Test for color vision

The Farnsworth Lantern Test, or FALANT, is a color vision test originally developed specifically to screen sailors for tasks requiring color vision, such as identifying signal lights at night. It screens for red-green color blindness, but not the much rarer blue color deficiency.

== History ==
The test was developed by Commander Dean Farnsworth of the United States Navy while stationed at the Naval Submarine Research Laboratory in New London, Connecticut during World War II. After its adoption by the United States Navy in 1954 as the standard color vision test for sailors aboard ship, it has additionally been used to screen flying personnel.

== Test procedure ==
The test consists of showing a pair of vertically oriented lights consisting of combinations of either red, green or yellow-white. The test subject is asked to identify the two colors (some of which are identical). Nine color pairs are administered during the test, beginning with a red/green combination, to allow the patient to see these two colors prior to seeing a white light, which decreases testing errors. The examinee is shown the target for only two seconds, as color-deficient patients can sometimes correctly identify the colors with prolonged exposure. The yellow-white light, or one of the identical paired lights, employs a 50% neutral gray filter to reduce luminance cues to the color-deficient patient. Random presentation reduces memorization of the test sequence by motivated persons.

== Results assessment ==
Errors by color-deficient subjects tend to be of two types. The first is mis-calling the white light the complement of the colors presented.
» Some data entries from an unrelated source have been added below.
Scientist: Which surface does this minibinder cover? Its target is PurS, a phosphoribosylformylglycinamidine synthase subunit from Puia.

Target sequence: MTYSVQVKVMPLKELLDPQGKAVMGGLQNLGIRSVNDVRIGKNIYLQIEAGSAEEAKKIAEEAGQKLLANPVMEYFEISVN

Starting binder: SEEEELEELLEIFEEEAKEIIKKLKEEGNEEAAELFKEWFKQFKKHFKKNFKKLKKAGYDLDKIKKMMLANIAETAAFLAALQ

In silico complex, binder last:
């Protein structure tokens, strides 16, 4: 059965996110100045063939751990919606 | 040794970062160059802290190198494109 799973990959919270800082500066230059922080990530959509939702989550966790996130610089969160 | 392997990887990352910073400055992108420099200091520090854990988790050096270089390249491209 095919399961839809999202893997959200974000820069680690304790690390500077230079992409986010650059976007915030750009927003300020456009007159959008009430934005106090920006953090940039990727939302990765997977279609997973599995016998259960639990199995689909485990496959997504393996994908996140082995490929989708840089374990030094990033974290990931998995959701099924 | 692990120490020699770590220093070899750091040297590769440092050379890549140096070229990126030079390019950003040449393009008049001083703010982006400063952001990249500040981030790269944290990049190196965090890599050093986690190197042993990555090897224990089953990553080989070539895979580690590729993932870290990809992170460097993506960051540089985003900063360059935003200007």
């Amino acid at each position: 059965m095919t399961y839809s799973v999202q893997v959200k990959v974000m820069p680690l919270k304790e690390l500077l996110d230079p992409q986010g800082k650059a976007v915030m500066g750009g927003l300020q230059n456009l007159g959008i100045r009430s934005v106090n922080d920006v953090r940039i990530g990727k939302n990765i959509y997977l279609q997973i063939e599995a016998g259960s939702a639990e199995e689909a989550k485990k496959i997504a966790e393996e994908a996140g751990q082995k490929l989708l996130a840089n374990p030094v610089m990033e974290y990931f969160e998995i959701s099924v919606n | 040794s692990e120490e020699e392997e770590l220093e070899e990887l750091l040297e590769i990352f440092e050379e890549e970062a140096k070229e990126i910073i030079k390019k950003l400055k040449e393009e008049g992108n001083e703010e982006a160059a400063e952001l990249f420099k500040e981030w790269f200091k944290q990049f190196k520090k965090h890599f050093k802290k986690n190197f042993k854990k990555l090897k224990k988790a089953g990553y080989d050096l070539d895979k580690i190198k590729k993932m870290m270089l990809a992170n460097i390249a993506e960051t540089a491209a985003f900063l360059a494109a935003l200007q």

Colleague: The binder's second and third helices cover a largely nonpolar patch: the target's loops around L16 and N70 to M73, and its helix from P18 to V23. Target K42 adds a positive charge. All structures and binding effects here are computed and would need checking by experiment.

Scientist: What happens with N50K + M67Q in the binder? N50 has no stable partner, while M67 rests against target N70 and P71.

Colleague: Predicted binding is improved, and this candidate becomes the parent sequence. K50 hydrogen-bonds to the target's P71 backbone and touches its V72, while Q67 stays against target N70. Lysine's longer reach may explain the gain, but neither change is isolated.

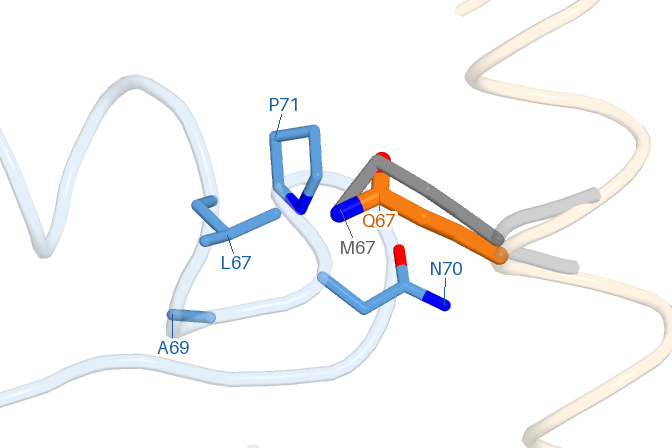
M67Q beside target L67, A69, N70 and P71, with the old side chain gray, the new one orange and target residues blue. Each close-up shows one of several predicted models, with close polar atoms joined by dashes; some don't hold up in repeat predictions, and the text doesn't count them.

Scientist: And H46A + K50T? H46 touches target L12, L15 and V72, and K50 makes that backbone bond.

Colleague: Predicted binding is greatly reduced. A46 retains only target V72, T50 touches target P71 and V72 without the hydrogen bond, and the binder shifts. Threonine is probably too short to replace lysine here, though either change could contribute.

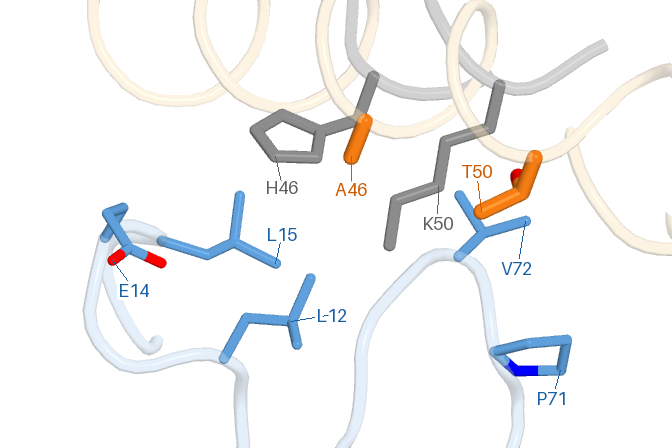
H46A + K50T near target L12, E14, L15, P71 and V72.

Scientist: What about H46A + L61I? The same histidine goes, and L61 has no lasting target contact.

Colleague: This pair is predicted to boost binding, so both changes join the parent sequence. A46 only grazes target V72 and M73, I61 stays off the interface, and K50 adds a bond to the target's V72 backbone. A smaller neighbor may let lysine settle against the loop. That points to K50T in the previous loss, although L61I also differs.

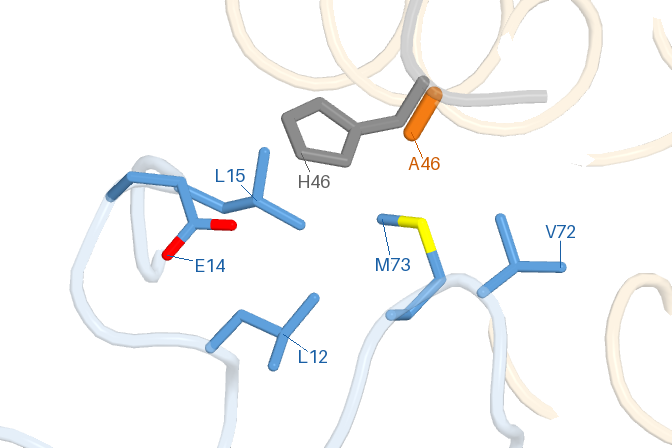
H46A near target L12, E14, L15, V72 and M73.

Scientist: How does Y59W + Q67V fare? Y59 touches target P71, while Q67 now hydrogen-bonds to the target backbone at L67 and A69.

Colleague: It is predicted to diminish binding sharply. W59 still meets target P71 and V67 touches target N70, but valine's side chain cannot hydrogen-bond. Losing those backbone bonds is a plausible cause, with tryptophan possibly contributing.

For example, red-white is called as "red-green", or green-white as "green-red". The second is when a pair of lights of the same color but differing in brightness by 50% is displayed; the brighter identical color is called as "white". For example, green(dim)-green(bright) is called as "green-white". Dichromats, by definition, cannot distinguish any of the colors, and can only make correct answers by random guessing.

The Military Medical Purchase Description specifies the lights in the FALANT in terms of percent luminous transmittance and 1931 CIE x,y chromaticity coordinates, calculated from Illuminant A, from spectrophotometric measurements of the glass filter components that make up the lantern. Illuminant A is approximated by a 115 volt, 40 watt T8 tungsten lamp inside the FALANT.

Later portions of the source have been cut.